(SOURCE INFORMATION)
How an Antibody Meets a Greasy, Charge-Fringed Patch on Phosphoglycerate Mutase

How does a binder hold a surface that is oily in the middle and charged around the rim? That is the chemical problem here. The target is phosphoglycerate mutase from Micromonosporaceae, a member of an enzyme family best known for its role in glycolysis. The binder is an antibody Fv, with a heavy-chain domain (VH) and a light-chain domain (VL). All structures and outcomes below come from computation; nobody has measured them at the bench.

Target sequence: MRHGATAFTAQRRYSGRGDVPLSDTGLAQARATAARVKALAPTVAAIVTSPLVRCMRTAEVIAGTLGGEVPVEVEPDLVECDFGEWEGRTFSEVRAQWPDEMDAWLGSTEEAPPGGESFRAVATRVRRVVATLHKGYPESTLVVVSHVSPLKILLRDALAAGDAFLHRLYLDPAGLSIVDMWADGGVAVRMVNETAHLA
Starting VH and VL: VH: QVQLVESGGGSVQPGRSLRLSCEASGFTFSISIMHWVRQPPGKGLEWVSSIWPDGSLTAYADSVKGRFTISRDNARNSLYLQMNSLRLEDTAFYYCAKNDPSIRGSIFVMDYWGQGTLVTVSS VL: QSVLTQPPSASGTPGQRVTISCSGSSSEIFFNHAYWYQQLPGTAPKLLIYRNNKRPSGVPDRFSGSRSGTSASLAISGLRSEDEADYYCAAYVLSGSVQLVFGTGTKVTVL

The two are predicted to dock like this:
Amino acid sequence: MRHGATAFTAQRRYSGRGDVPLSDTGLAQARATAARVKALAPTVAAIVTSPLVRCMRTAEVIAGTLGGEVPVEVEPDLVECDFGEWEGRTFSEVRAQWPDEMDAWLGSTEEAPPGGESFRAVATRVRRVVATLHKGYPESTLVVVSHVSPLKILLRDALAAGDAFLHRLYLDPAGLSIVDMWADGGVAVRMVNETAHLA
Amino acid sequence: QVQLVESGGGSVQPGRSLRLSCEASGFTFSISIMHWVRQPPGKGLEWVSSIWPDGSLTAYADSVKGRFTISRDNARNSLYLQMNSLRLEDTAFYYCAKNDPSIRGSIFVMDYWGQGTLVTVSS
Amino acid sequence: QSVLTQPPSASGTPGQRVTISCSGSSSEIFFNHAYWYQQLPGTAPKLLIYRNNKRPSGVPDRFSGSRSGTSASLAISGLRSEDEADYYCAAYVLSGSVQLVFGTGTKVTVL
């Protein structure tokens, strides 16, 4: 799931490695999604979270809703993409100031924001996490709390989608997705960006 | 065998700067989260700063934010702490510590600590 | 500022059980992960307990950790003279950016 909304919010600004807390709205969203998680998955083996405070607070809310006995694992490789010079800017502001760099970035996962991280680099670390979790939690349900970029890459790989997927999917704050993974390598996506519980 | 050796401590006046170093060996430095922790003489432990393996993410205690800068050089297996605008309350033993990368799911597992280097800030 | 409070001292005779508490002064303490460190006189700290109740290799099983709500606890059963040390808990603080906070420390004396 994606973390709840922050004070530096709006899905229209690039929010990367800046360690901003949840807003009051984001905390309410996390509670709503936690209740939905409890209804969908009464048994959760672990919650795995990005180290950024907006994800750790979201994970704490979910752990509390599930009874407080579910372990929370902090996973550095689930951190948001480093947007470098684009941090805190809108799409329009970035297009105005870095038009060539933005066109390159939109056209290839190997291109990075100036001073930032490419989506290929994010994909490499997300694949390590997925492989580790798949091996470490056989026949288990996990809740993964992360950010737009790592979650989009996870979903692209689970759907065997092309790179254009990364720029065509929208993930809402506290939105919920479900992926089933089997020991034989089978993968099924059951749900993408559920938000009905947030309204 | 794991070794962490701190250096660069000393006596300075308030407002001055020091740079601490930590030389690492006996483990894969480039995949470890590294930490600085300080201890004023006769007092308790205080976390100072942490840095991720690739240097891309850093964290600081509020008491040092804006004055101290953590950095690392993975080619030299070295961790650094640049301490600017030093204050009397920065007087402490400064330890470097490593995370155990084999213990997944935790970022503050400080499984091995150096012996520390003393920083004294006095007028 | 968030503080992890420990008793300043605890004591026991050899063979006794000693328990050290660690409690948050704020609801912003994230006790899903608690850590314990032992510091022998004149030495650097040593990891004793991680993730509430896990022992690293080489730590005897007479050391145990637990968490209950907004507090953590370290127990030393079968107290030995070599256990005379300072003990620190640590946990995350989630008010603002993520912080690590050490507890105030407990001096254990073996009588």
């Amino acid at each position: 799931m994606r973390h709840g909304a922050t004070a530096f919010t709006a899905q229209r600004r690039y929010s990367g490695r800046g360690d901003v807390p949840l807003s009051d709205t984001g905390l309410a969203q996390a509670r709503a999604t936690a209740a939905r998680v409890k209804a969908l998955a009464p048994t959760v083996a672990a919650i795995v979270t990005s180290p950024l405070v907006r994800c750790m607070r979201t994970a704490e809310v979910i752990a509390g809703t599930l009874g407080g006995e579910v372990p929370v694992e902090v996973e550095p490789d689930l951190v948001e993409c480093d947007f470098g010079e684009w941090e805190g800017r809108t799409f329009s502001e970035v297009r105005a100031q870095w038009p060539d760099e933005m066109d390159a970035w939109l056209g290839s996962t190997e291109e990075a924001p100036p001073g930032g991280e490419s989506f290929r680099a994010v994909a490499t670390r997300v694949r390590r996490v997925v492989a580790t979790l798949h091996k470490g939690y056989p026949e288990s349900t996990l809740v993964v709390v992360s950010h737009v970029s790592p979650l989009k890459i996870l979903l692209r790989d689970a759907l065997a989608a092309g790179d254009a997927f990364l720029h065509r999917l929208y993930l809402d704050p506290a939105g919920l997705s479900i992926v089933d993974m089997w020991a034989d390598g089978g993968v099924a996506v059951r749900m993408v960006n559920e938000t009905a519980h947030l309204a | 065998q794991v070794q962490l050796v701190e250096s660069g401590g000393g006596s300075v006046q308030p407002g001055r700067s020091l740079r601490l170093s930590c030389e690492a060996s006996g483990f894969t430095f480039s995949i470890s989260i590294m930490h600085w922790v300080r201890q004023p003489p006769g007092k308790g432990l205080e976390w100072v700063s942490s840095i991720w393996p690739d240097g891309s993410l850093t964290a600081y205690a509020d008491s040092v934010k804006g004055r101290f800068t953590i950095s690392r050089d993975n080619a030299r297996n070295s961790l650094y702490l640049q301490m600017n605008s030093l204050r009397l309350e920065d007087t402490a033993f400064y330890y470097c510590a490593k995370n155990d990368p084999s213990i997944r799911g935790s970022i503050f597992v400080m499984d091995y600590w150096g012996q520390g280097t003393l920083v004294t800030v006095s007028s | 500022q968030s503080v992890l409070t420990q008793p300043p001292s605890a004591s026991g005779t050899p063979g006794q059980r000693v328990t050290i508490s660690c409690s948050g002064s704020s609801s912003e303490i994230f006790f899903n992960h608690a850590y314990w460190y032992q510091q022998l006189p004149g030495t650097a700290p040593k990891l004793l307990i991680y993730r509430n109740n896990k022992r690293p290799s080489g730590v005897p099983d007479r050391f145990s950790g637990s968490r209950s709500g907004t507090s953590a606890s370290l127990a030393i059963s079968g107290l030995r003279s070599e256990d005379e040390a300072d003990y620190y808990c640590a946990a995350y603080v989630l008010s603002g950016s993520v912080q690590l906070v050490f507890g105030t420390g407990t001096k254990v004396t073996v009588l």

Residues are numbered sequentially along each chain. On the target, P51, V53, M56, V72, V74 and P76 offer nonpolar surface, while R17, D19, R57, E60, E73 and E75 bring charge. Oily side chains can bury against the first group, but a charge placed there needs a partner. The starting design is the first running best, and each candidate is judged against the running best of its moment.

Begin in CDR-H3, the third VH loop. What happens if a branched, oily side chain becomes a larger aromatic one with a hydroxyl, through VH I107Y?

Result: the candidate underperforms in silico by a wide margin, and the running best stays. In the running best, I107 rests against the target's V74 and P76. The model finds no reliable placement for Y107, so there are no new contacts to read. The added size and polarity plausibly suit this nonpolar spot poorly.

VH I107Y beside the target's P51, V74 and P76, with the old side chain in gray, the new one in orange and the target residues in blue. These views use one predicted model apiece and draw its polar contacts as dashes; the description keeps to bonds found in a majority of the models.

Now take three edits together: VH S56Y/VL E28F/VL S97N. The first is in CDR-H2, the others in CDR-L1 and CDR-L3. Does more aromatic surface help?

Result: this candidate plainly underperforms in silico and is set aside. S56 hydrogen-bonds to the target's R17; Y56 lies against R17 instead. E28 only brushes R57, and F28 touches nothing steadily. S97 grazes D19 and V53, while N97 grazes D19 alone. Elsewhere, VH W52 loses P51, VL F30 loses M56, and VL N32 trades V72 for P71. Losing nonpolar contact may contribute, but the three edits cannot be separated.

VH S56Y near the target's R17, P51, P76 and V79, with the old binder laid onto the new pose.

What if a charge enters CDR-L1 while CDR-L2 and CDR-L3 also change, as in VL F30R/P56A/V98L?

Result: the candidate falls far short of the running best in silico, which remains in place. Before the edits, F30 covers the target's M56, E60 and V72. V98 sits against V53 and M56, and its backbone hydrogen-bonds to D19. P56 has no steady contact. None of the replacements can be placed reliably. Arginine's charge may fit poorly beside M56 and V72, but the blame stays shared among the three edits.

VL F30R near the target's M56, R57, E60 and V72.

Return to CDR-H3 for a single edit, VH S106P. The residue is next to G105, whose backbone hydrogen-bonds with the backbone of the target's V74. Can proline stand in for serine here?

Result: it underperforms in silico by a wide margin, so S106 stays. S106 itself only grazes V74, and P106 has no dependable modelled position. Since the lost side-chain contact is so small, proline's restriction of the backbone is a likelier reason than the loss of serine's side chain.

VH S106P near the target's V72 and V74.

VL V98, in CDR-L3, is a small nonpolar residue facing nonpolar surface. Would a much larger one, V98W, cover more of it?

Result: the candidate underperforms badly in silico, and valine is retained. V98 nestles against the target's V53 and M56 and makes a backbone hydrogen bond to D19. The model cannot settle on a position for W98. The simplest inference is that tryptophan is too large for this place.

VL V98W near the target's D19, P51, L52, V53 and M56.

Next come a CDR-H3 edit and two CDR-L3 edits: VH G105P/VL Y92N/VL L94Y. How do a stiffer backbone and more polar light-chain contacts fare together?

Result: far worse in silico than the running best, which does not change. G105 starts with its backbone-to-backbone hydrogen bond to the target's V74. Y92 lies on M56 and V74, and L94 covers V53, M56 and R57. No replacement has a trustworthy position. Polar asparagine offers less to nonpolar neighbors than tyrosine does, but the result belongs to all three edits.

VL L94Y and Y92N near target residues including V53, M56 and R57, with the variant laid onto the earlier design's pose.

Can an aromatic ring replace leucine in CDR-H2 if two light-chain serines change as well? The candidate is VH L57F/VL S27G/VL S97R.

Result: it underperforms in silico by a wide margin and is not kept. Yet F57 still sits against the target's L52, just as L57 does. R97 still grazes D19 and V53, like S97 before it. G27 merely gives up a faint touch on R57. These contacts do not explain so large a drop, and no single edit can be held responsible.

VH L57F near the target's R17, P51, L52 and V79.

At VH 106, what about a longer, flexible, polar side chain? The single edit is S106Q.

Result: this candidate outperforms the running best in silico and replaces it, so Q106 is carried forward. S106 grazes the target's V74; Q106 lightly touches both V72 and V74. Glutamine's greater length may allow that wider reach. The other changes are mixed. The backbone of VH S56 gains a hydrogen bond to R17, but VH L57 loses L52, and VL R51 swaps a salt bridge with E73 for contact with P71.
(End SOURCE INFORMATION)
▶ **TASK**
Exact duplication is required for the lines above, from the line that contains "VL F30R near" to the line that contains "At VH 106, what", inclusive; omit all others.

▶ **REPLY**
VL F30R near the target's M56, R57, E60 and V72.

Return to CDR-H3 for a single edit, VH S106P. The residue is next to G105, whose backbone hydrogen-bonds with the backbone of the target's V74. Can proline stand in for serine here?

Result: it underperforms in silico by a wide margin, so S106 stays. S106 itself only grazes V74, and P106 has no dependable modelled position. Since the lost side-chain contact is so small, proline's restriction of the backbone is a likelier reason than the loss of serine's side chain.

VH S106P near the target's V72 and V74.

VL V98, in CDR-L3, is a small nonpolar residue facing nonpolar surface. Would a much larger one, V98W, cover more of it?

Result: the candidate underperforms badly in silico, and valine is retained. V98 nestles against the target's V53 and M56 and makes a backbone hydrogen bond to D19. The model cannot settle on a position for W98. The simplest inference is that tryptophan is too large for this place.

VL V98W near the target's D19, P51, L52, V53 and M56.

Next come a CDR-H3 edit and two CDR-L3 edits: VH G105P/VL Y92N/VL L94Y. How do a stiffer backbone and more polar light-chain contacts fare together?

Result: far worse in silico than the running best, which does not change. G105 starts with its backbone-to-backbone hydrogen bond to the target's V74. Y92 lies on M56 and V74, and L94 covers V53, M56 and R57. No replacement has a trustworthy position. Polar asparagine offers less to nonpolar neighbors than tyrosine does, but the result belongs to all three edits.

VL L94Y and Y92N near target residues including V53, M56 and R57, with the variant laid onto the earlier design's pose.

Can an aromatic ring replace leucine in CDR-H2 if two light-chain serines change as well? The candidate is VH L57F/VL S27G/VL S97R.

Result: it underperforms in silico by a wide margin and is not kept. Yet F57 still sits against the target's L52, just as L57 does. R97 still grazes D19 and V53, like S97 before it. G27 merely gives up a faint touch on R57. These contacts do not explain so large a drop, and no single edit can be held responsible.

VH L57F near the target's R17, P51, L52 and V79.

At VH 106, what about a longer, flexible, polar side chain? The single edit is S106Q.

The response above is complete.